Scientists have taken their control over genes one step further by developing a technology to turn on or off a gene in the adult nervous system whenever and wherever they want. Scientists at the University of Rochester report in the January issue of Nature Biotechnology on the first demonstration of the technology: permanently turning on in adult mice the gene for nerve growth factor (NGF), a substance that has been difficult for scientists to study because it's so difficult to manipulate.
Investigators believe the method will make possible important studies into the way our nervous system works. "This technology gives us an unprecedented opportunity to study the function of nearly any gene in the nervous system," says principal investigator Howard Federoff, M.D./Ph.D., chief of the University of Rochester's Division of Molecular Medicine and Gene Therapy.
"The most ideal way to study a gene is to have the ability to turn on or off that gene at any time that you wish, at any place that you wish. This new approach allows us this level of control."
Graduate student Andrew Brooks is first author of the paper. Also contributing were scientist Nariman Panahian, research associate Bhaskar Muhkerjee, and Professor Deborah Cory-Slechta, Ph.D. Brooks presented the work, which is funded by the National Science Foundation, at last month's Society for Neuroscience meeting in Washington.
The Rochester team used a new type of genetic surgery to carry out the experiment. First they created a special strain of mice by inserting extra NGF genes into their DNA, along with a "stop" DNA sequence that kept the genes turned off. Then, when the mice were several months old, scientists injected a viral vector that shuttled into the cells an enzyme that snipped out the "stop" sequence, activating the extra genes to produce NGF. The team believes this is the first permanent genetic modification in the central nervous system of an adult mammal.
The work gives scientists the ability to study genes in a way they've never been able to before. Many genetic studies are based on mice where a particular gene has been knocked out for life. But this can't be done with genes that are vital for development, such as NGF: Knocking them out in an animal that is still developing usually kills the organism.
"In our system, the animal develops as it normally would," says Brooks. "Then we alter it later and study the molecular and behavioral changes. We can go into any region of the central nervous system, at any time during adulthood, and make a permanent genetic modification."
Such control is especially noteworthy in the brain because of its networking properties, notes Dr. Federoff. "The brain is more than the cellular constituents that comprise it -- its power comes from its networking. If we truly want to understand how the brain works, we must study it with methods that don't damage cellular connections and interactions. This new approach provides a way of making small changes in one part of a network and then following changes elicited elsewhere."
As its first gene subject, the team chose NGF, an essential substance for development but less understood in the adult. Ten to 14 days after the injection of one microliter of solution containing about 200,000 replication-defective herpes amplicon viral vector particles into their brains, mice are more active than their normal counterparts, running around their cages more and rearing up on their hind legs many times as often as their normal counterparts.

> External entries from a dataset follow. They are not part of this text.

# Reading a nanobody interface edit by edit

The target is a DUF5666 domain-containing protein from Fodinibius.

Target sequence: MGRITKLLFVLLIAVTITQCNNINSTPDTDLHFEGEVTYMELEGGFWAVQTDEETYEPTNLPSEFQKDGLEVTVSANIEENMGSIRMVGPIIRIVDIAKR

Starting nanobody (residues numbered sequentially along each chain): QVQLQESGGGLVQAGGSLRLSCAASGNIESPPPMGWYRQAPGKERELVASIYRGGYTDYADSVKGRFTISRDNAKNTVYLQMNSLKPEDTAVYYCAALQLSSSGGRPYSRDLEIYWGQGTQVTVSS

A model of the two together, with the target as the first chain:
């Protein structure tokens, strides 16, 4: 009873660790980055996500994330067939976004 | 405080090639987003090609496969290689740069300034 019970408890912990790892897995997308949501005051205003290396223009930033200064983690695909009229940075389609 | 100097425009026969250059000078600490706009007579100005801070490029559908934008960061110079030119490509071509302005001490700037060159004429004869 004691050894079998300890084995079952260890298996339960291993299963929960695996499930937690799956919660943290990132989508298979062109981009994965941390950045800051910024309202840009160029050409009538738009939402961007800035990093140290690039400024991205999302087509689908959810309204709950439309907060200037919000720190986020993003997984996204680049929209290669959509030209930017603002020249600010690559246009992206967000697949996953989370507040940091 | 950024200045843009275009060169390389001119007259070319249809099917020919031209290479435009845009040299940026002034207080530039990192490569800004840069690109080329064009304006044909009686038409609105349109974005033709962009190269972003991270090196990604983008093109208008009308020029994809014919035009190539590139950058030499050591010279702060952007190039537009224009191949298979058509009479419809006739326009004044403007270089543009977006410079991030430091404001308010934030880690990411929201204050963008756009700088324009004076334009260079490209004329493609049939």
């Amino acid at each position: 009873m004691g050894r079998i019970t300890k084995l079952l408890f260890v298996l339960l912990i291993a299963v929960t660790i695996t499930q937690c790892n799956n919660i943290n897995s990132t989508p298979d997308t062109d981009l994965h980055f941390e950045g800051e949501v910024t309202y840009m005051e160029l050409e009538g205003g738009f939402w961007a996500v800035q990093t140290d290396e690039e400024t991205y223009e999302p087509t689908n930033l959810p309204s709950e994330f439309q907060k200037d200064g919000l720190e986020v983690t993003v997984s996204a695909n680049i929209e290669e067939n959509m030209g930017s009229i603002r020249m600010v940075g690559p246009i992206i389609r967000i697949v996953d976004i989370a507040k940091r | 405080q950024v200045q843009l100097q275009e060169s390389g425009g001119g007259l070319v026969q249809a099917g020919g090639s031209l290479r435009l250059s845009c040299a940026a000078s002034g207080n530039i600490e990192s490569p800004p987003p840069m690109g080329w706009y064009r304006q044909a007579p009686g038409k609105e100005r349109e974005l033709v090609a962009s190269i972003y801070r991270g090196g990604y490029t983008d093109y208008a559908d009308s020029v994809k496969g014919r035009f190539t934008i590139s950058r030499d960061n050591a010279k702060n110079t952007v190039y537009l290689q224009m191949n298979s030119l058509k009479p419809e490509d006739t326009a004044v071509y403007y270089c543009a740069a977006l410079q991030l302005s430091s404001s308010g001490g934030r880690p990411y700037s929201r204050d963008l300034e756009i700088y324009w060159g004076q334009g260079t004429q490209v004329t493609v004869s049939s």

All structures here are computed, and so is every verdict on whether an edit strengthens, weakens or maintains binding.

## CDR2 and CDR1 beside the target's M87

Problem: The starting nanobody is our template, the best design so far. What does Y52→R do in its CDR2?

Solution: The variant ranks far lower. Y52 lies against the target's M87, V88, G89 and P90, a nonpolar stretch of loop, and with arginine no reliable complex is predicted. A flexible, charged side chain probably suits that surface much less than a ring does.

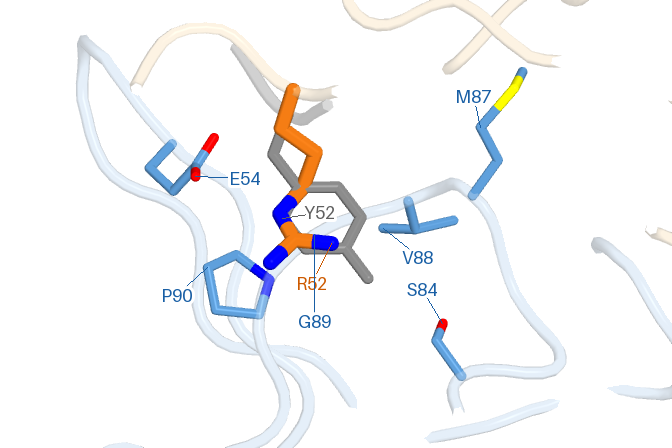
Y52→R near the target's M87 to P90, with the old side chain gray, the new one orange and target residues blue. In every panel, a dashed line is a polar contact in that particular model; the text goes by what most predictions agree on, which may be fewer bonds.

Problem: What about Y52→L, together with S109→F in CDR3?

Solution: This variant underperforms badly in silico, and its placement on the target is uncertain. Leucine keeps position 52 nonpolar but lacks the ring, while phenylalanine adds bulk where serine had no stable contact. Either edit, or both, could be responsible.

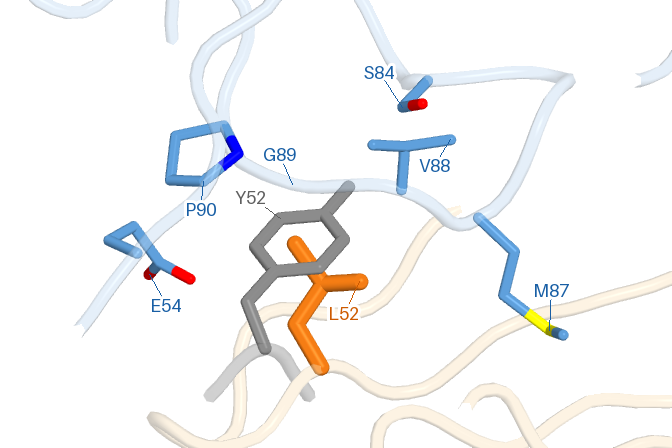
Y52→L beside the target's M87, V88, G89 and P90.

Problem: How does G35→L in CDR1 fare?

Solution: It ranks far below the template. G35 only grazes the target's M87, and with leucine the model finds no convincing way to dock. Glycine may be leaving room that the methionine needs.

The genetic alteration also leads to a greater than 10-fold increase in the amount of NGF in the hippocampus, the region of the brain where scientists inject the virus. The team has detected these elevated levels for as long as they've run their experiments -- one year. Brooks and Dr. Federoff are studying precisely how increased NGF levels are causing these changes in the animals' behavior.
The ability to turn on and off genes in the nervous system should help scientists better understand the role of NGF and other neurotrophic factors, substances that help keep our neurons alive and healthy. Scientists believe the presence of such factors helps determine how our brains are wired. For example, like trees shooting out their roots in search of water, neurons in one part of the brain, the basal forebrain, send their projections in search of NGF to the hippocampus. The team plans to study the effect of increased NGF in the hippocampus on these neurons. One area of special interest is the effect of NGF on memory and learning, a link that may be relevant to patients with Alzheimer's disease, where NGF-sensitive neurons in the brain's basal forebrain are among those damaged.